Mis codos se apoyaron en la mesa rectangular, mis manos se elevaron y cruzaron arriba para que mí mentón descansara sobre ellas.
La persiana continuaba abierta, las telas de la cortina descansaban arrolladas sobre su propio sostén de madera.
Yo observaba hacia afuera intentando encontrar la revelación a una pregunta inexistente.
Mientras mí mente deambulaba dentro de un aletargado compás que arrastraba desde hacía unos días, observé una luz encenderse detrás de una ventana perteneciente al añejo edificio de «Los Gorriones». Su nombre se debía al momento previo a su construcción ya que sobre la rama de un plátano que formaba parte del terreno baldío, hallaron un nido de esos pájaros.

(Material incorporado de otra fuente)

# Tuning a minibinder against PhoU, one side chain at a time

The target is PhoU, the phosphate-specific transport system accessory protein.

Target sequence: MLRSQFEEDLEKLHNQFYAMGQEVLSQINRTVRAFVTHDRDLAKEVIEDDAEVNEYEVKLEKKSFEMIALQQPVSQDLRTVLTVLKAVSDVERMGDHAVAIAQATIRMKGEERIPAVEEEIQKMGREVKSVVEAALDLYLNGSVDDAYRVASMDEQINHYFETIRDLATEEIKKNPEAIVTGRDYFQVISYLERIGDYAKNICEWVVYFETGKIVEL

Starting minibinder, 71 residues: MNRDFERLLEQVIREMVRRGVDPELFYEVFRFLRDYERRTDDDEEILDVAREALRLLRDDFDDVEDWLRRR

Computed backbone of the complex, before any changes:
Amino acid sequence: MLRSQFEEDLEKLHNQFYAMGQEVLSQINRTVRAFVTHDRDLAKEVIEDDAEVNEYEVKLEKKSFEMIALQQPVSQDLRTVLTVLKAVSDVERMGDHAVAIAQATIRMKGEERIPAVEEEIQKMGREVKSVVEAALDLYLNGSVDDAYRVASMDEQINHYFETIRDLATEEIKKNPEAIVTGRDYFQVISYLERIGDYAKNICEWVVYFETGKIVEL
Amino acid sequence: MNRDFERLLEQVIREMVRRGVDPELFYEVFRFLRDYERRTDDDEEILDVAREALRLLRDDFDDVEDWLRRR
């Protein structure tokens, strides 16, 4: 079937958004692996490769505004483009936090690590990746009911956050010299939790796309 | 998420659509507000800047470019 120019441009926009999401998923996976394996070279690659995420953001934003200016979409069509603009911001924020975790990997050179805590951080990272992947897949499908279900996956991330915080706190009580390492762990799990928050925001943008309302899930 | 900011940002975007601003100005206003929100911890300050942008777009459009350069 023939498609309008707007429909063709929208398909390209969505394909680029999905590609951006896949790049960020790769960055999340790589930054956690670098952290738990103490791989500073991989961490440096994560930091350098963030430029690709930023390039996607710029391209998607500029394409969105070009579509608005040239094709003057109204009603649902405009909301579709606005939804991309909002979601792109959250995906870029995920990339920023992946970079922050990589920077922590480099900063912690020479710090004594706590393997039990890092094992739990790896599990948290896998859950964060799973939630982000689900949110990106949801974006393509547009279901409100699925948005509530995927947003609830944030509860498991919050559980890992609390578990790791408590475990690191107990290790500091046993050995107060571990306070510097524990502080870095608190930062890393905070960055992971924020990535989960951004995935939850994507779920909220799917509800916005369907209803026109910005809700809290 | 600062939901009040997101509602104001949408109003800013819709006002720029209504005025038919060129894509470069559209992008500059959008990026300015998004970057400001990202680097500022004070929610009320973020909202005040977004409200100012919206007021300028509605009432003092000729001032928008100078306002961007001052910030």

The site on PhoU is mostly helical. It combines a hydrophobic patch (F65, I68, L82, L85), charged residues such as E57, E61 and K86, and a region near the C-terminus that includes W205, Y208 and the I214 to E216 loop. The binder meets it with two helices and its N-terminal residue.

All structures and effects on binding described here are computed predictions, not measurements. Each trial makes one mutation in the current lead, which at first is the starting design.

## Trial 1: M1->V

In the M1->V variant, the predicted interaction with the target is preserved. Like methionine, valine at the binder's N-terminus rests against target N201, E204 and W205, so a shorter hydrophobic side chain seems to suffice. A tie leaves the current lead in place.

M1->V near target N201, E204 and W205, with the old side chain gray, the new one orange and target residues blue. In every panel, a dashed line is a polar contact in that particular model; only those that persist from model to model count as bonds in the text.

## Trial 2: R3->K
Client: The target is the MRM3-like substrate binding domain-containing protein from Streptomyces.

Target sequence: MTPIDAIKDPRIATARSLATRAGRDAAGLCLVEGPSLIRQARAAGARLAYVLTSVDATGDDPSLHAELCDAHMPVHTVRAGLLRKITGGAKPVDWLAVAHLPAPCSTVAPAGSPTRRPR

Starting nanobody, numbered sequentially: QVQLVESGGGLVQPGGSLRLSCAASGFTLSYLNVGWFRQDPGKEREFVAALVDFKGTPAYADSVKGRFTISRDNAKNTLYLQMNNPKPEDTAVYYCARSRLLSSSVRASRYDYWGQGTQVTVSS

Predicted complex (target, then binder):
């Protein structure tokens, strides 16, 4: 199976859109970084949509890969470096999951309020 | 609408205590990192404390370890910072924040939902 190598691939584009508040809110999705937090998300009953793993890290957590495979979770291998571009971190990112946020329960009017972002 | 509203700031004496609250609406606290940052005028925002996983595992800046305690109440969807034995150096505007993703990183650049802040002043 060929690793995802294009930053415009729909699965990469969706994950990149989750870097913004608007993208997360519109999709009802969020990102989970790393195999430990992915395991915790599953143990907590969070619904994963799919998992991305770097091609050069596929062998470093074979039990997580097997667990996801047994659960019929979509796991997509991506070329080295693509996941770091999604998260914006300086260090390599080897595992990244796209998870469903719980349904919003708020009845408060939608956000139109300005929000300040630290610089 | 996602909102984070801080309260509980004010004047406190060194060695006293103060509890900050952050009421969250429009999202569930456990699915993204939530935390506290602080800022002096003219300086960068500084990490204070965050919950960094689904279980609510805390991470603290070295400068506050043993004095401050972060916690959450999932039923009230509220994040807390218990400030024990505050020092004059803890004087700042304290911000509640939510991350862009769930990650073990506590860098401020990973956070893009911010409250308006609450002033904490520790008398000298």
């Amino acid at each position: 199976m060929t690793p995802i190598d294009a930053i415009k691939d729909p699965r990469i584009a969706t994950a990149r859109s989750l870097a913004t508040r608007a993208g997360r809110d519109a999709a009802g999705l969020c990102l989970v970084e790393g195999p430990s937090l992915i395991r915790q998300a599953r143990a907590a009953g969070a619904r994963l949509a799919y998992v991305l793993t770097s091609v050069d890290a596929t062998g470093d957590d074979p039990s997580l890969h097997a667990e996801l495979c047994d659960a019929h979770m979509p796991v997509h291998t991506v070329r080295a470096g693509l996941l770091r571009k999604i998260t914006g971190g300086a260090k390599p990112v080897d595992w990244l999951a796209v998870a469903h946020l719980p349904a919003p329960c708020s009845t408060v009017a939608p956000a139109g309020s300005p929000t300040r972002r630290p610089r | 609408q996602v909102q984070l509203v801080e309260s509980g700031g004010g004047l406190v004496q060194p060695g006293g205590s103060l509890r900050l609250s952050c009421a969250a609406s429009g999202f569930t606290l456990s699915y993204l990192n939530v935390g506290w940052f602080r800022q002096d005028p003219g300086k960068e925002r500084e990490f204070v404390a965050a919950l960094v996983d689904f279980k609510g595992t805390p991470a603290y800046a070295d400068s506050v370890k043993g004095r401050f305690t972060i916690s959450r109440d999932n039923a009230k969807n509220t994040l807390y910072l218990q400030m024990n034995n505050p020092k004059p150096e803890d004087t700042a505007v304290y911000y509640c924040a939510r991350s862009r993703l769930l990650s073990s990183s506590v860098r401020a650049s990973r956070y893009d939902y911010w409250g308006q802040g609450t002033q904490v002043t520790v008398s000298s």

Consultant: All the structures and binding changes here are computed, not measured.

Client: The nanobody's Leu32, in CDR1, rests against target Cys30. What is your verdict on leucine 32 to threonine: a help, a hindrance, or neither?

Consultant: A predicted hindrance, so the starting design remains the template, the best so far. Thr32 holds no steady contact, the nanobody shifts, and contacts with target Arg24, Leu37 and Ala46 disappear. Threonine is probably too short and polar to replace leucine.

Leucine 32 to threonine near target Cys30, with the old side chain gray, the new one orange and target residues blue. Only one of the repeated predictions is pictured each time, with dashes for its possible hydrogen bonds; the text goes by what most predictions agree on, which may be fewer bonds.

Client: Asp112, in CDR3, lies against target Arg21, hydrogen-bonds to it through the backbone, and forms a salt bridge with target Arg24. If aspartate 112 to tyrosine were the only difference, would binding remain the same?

Detrás de la cortina de esa ventana una silueta femenina se aproximaba a ella, hizo a un lado las telas apartando cada mitad a su sitio correspondiente.
La mujer de cabello recortado, oscuro, elevó su cabeza y comenzó a mirarme.
Sentí la prolongación de la profundidad de sus ojos en los míos, viendo cómo llevaba su mano derecha hacia el cuello de su camisa blanca que la cubría hasta debajo de su cadera.
Su mano bajó hasta el segundo botón. Sin ser solo sus ojos los que me observaban, había algo más, más profundo que transmitía en mí.
El tercer botón y su sensualidad, su piel, la dureza de sus pezones que insinuaban pequeños rasgos de excitación.
Por momentos sentí su mano en mí piel, las yemas de sus dedos en cada poro, su respiración profunda, su aliento húmedo y agradable.
Su alma en mí alma y más allá, nada, siendo dos, solo dos en uno.
Un botón más y su placentero mirar.
Su cuerpo frente a mí, los susurros y la proyección existente de la inexistencia seduciendo mentes humanas.
El último botón.
Tomó la solapa de su camisa entre las manos, dejándola caer como una pluma lo hace los días de escaso viento.
Su mirada y la mía. La distancia estrecha, el silencio.
El pretender ser y no serlo.
Un golpe repentino desconectó el momento. Ella continuaba inmóvil frente a mí y vi el sobre del correo estatal arrojado por debajo de la vieja puerta blanca; con un movimiento suave de su mano derecha, me indicó que fuera por él.
Me acerqué, lo tomé entre mis manos, lo abrí y dentro un papel rectangular blanco con el nombre «Mariel» impreso.
Me aproximé a la ventana y… ella ya no estaba.
Quizás jamás estuvo más que en mí deseo de su existencia.